或许有人认为对李清照现存很有限的诗词加以注释,是轻而易举的,而事实恰恰相反,李清照作品不多,问题却不少,除了异文、阙文、真伪等问题,对其大部分词作的所缘之事、写作时空及作者心态的理解,多有南辕北辙之误,甚至出现了其知名度越高的作品,被误解和曲解的程度越严重的怪圈。针对这些问题,我曾想用对作品进行编年的方法加以解决。作品编年无疑是至关重要的,但正确无误的编年则是建立在卷帙完整而又有大量可信资料基础之上的,而今千难万难,主要还是难在李清照作品散佚严重和资料匮乏上。没有资料想要编年,岂非缘木求鱼?于是便改变了“工序”,一方面多方搜寻与李清照身世遭遇有关的资料,另一方面过细地分析其心态衍变过程。在前人和他人成果的基础上,尽力填充空白、补苴罅漏、厘定舛误,将分散零乱的资料加以集中和梳理,从而审慎地为李清照填写一张明细切实的履历表,并试图为她作一张能够反映其“心病”的“心电图”。
二
李清照(1084~约1155),自号易安居士,亦署作易安室。“易安”系取义于陶潜“审容膝之易安”,意谓住处简陋而心情安适。她之所以在二十四五岁时始用此号,当受到晚号归来子晁补之的影响。关于李清照的籍贯,确切的写法应是:宋齐州章丘(今属山东)人。她作为别称绣江的章丘明水人的根据,除明代万历《章丘县志》称其父李格非和她为章丘人及《廉先生序》石碑落款为“元丰八年九月十三日绣江李格非文叔序”以外,尚有一个未被提到的旁证是:《绣水诗钞》。这是一本地域性的诗集,李清照的现存绝大部分诗作均为其所载录,外乡人的作品是无此机缘的。绣水即绣江,在徒骇河下游的黄河入海口一带,正是李清照原籍明水所在方位。这里古代称为东郡一都会并与历下争执牛耳。可见李清照不是历下人而是明水人。明水的人文景观和湖山胜概,给少年时代的李清照留下了深刻而美好的印象。这种对故乡的美好记忆,便是她创作的最初素材。

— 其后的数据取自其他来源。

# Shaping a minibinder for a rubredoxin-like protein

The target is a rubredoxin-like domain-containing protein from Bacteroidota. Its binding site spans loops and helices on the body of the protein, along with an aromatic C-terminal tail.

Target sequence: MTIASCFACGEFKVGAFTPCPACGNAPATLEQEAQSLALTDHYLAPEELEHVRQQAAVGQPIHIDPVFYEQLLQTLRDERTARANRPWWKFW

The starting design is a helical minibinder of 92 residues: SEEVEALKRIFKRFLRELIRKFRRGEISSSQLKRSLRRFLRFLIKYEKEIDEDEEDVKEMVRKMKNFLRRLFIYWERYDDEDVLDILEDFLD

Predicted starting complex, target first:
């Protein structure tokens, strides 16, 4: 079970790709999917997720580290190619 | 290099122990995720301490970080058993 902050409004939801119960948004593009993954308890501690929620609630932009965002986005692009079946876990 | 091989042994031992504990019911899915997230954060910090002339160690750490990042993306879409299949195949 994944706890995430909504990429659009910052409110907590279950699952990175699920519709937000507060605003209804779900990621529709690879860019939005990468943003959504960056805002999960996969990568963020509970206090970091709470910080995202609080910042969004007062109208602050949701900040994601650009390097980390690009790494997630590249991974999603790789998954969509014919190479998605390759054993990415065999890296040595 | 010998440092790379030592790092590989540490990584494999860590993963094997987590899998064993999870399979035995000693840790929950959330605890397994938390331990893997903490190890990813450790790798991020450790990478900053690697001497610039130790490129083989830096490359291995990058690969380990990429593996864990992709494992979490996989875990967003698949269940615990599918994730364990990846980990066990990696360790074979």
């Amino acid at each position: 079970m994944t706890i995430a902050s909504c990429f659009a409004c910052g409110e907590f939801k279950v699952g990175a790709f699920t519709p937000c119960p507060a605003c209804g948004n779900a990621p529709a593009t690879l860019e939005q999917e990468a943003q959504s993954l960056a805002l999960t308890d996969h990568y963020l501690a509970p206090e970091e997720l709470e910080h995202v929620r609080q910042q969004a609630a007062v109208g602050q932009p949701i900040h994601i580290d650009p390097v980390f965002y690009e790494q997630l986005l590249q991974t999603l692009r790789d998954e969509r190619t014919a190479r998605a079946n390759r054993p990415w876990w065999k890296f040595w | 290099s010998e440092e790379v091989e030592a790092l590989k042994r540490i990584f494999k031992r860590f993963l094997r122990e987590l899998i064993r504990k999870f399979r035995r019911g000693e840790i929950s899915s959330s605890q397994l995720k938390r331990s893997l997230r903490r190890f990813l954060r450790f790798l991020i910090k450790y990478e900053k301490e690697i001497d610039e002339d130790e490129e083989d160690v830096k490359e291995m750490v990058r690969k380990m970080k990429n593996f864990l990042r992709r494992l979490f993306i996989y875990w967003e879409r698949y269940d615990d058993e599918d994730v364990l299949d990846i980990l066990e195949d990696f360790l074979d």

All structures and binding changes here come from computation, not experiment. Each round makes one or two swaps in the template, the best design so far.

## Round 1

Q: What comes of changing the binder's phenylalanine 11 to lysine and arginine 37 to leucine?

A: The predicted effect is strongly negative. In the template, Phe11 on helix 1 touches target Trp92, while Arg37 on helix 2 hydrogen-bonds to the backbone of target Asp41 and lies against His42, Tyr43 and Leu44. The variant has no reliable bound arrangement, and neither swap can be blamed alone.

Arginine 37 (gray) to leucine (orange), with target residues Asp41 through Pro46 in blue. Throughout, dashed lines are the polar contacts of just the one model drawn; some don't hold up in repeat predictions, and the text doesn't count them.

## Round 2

李清照十六岁前后,由原籍来到汴京。在她待字期间,便写出了轰动京师的《如梦令》“绿肥红瘦”词和“奇气横溢”的《浯溪中兴颂诗和张文潜》等。这些佳作像是一个精心绣制的彩球,一下抛到了温文尔雅的太学生赵明诚身上,使他为她大作相思梦。所幸好梦得圆,李清照十八岁时,与二十一岁的赵明诚结为伉俪。婚后他俩志趣相投,生活和美无比。此时李清照填词时,多以好花皎月自比,字里行间充溢着一种悠然自得之意。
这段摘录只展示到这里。